## Assignment
Between the line containing "I45V among the target's H162, F163 and V166." and the line containing "## Q61R and E83I" lies a run of lines; give that run again exactly, with both of those lines, and nothing else from the entries below.

## Record excerpts
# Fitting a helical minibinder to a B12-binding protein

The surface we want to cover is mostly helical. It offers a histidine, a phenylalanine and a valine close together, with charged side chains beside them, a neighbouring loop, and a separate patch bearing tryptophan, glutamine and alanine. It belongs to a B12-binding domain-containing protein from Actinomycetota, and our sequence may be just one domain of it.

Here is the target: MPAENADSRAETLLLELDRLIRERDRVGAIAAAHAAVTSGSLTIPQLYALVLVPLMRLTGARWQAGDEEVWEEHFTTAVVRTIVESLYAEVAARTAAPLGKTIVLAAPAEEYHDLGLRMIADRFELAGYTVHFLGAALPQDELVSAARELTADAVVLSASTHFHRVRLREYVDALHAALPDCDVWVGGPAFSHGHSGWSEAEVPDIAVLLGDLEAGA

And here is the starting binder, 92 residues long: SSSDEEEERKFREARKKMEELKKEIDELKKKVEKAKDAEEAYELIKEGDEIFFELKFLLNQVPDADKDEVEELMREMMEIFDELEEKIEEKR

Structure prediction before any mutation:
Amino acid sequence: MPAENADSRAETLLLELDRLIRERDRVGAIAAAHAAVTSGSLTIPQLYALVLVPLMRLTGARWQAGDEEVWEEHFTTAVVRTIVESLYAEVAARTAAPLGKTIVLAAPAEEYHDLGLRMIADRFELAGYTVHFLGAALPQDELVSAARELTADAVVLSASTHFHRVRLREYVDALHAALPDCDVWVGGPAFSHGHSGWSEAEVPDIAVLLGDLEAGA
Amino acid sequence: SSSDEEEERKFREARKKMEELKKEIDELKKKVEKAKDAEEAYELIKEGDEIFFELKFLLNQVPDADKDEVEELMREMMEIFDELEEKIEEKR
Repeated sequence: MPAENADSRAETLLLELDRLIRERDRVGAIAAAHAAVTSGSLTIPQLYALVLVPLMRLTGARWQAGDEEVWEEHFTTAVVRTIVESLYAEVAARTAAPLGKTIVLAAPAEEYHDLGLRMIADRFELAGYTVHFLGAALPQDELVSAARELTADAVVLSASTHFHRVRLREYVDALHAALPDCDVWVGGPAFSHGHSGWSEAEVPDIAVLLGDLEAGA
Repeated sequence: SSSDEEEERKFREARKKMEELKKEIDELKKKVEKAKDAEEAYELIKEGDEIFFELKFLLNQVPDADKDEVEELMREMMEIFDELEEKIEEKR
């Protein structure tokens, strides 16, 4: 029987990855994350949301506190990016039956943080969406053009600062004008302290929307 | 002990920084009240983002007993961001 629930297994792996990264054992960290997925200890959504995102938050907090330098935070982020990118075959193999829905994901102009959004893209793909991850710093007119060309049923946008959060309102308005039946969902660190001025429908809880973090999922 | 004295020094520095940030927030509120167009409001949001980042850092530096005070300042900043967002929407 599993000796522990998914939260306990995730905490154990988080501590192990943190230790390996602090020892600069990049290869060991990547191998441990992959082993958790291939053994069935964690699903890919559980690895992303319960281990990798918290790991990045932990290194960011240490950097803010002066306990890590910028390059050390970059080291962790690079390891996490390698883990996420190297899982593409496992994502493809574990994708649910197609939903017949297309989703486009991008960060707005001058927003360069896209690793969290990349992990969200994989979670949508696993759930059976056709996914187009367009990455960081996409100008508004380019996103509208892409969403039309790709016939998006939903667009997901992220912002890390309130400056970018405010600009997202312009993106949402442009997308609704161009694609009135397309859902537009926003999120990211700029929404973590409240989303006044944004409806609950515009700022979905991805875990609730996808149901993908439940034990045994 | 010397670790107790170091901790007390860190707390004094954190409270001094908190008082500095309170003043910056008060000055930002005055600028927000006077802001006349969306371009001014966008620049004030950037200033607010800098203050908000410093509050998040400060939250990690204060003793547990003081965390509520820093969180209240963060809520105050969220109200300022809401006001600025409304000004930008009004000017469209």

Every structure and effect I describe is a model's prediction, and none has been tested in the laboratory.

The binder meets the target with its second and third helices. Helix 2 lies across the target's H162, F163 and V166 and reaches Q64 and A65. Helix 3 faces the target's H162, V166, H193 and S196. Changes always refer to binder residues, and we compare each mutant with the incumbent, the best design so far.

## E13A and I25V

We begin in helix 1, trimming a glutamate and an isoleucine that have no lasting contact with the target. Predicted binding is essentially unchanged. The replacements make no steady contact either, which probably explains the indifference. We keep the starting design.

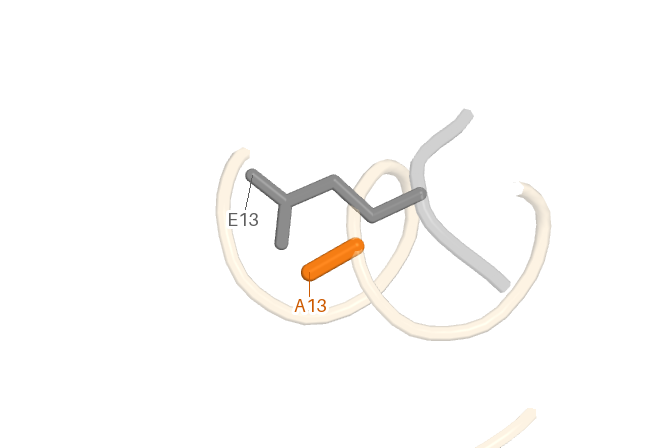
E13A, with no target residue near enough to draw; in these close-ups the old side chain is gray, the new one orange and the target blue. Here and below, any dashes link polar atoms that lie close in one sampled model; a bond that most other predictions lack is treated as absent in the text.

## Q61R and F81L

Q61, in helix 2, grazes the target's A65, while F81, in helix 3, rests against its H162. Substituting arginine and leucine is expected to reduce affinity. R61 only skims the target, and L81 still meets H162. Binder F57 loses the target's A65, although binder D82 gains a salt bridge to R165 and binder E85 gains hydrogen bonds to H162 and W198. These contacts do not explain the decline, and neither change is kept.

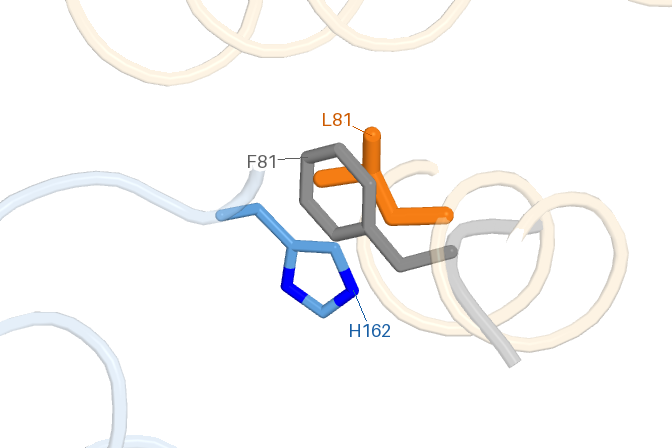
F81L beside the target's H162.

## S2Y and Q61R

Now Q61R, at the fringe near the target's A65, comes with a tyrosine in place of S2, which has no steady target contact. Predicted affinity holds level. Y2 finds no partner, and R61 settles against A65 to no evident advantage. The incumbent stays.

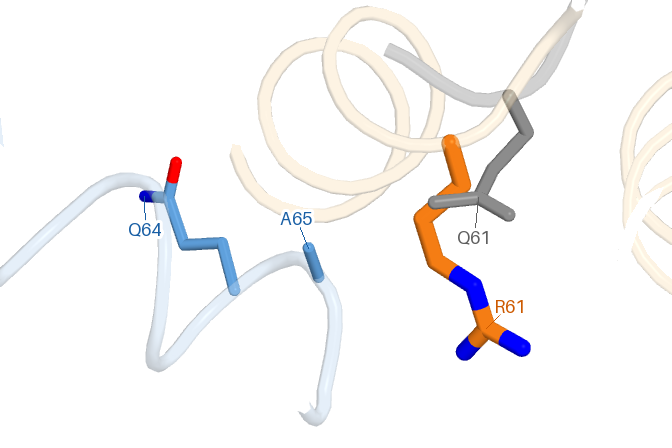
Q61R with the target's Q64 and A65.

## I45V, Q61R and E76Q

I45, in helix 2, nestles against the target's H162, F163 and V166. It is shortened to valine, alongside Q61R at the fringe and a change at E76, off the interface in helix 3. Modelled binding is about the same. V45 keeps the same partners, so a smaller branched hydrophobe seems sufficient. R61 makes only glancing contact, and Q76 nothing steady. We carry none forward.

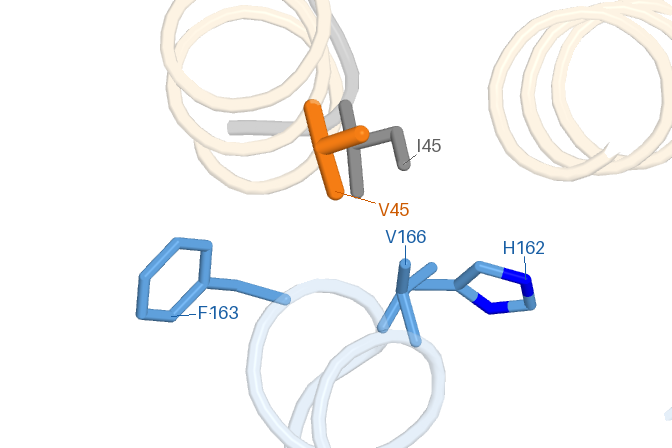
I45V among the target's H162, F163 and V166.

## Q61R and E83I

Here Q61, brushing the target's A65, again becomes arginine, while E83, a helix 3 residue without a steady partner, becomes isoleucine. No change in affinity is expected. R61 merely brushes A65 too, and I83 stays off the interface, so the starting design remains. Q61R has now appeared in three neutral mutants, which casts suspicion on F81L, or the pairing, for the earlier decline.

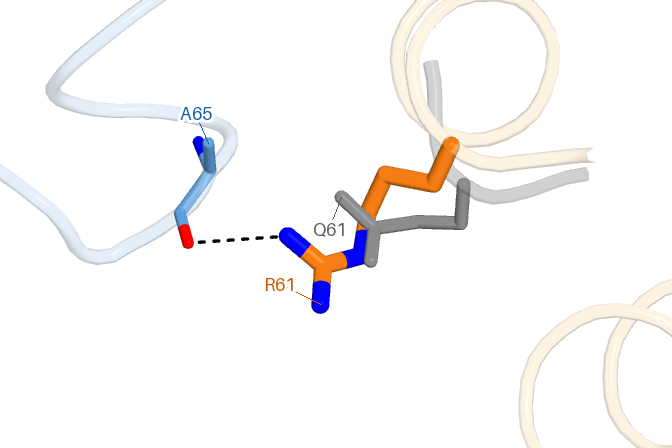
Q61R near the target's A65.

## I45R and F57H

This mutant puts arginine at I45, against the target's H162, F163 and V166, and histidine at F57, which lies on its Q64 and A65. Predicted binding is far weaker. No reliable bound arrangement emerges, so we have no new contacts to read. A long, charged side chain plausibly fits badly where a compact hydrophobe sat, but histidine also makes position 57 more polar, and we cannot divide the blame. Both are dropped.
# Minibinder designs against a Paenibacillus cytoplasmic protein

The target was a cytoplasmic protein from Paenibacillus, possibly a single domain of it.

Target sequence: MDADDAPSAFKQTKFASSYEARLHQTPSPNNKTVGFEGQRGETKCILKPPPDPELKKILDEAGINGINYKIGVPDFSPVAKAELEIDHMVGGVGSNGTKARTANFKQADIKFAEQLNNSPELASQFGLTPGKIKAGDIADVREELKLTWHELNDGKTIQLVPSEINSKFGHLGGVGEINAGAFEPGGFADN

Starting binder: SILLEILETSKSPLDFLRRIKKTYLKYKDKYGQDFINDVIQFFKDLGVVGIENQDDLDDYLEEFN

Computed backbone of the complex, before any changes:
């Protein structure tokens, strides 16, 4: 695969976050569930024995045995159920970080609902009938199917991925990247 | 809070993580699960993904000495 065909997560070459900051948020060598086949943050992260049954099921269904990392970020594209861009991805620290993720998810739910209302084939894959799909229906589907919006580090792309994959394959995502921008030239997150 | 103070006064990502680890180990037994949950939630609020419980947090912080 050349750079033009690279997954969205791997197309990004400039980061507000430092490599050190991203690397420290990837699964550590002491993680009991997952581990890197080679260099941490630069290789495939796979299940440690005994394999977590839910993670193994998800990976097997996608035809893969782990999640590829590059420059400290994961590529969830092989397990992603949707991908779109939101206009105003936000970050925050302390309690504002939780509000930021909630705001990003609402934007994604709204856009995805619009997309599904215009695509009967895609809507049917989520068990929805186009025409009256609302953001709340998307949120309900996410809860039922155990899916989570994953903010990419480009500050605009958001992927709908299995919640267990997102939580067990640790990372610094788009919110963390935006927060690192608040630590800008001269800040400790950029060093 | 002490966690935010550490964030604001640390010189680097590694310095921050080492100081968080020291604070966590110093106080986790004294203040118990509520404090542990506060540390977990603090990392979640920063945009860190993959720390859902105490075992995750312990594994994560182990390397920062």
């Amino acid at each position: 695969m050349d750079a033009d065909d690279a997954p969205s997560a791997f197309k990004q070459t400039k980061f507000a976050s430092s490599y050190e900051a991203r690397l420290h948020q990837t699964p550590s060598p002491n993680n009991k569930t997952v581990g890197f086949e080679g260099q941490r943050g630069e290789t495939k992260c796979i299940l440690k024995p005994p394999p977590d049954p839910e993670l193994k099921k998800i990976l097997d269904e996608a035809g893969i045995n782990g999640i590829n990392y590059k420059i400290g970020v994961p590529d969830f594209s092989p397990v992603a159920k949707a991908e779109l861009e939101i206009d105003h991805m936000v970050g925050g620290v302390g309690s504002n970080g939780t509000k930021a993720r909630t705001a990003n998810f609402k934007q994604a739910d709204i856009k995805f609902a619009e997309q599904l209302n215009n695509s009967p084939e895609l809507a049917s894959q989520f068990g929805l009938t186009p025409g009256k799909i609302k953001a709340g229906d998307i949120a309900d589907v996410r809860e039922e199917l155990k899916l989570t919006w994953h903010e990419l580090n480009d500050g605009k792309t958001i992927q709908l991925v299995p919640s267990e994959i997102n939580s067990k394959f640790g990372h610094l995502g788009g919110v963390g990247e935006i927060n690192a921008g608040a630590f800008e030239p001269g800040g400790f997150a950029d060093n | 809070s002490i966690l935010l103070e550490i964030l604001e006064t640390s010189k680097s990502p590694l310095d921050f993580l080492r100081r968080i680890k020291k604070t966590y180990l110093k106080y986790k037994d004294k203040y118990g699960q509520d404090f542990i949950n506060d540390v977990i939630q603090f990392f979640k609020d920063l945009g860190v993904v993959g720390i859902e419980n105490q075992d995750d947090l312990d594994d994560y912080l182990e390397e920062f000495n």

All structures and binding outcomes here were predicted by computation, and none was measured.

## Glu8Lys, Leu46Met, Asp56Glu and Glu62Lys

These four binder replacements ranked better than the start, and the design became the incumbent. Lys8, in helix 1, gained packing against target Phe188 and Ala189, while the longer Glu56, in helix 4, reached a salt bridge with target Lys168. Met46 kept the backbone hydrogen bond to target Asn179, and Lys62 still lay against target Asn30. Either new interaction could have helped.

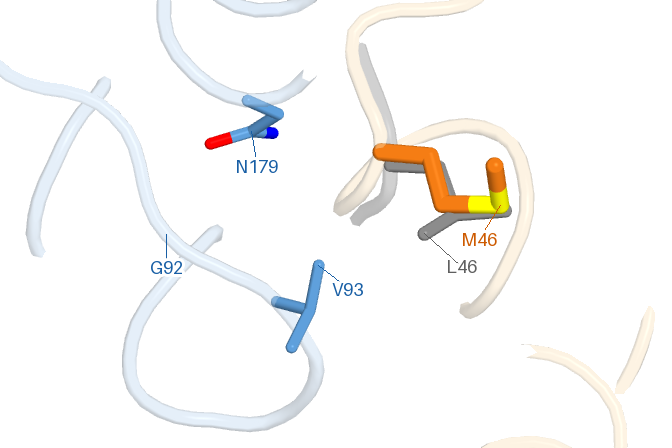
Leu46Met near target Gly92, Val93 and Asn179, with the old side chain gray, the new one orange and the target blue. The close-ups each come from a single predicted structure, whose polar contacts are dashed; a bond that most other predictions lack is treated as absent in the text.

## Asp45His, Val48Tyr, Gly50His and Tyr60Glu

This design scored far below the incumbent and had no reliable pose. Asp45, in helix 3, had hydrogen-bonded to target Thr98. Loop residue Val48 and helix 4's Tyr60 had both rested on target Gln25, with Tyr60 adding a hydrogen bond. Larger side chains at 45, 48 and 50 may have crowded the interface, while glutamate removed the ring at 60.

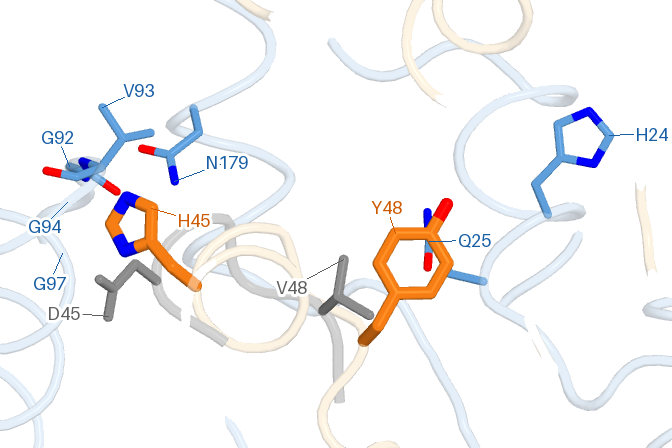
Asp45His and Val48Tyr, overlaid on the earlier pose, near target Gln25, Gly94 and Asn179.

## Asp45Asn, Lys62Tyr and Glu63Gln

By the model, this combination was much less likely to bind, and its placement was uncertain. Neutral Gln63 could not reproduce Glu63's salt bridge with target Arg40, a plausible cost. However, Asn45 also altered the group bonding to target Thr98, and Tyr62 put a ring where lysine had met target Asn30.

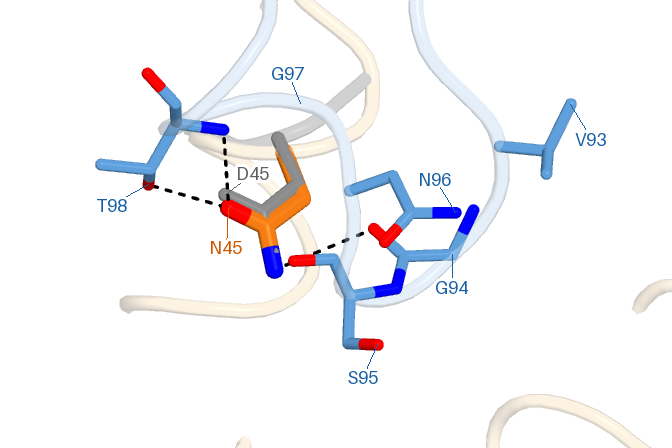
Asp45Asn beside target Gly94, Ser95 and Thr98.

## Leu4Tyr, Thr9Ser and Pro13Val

## Solution to this task
I45V among the target's H162, F163 and V166.

## Q61R and E83I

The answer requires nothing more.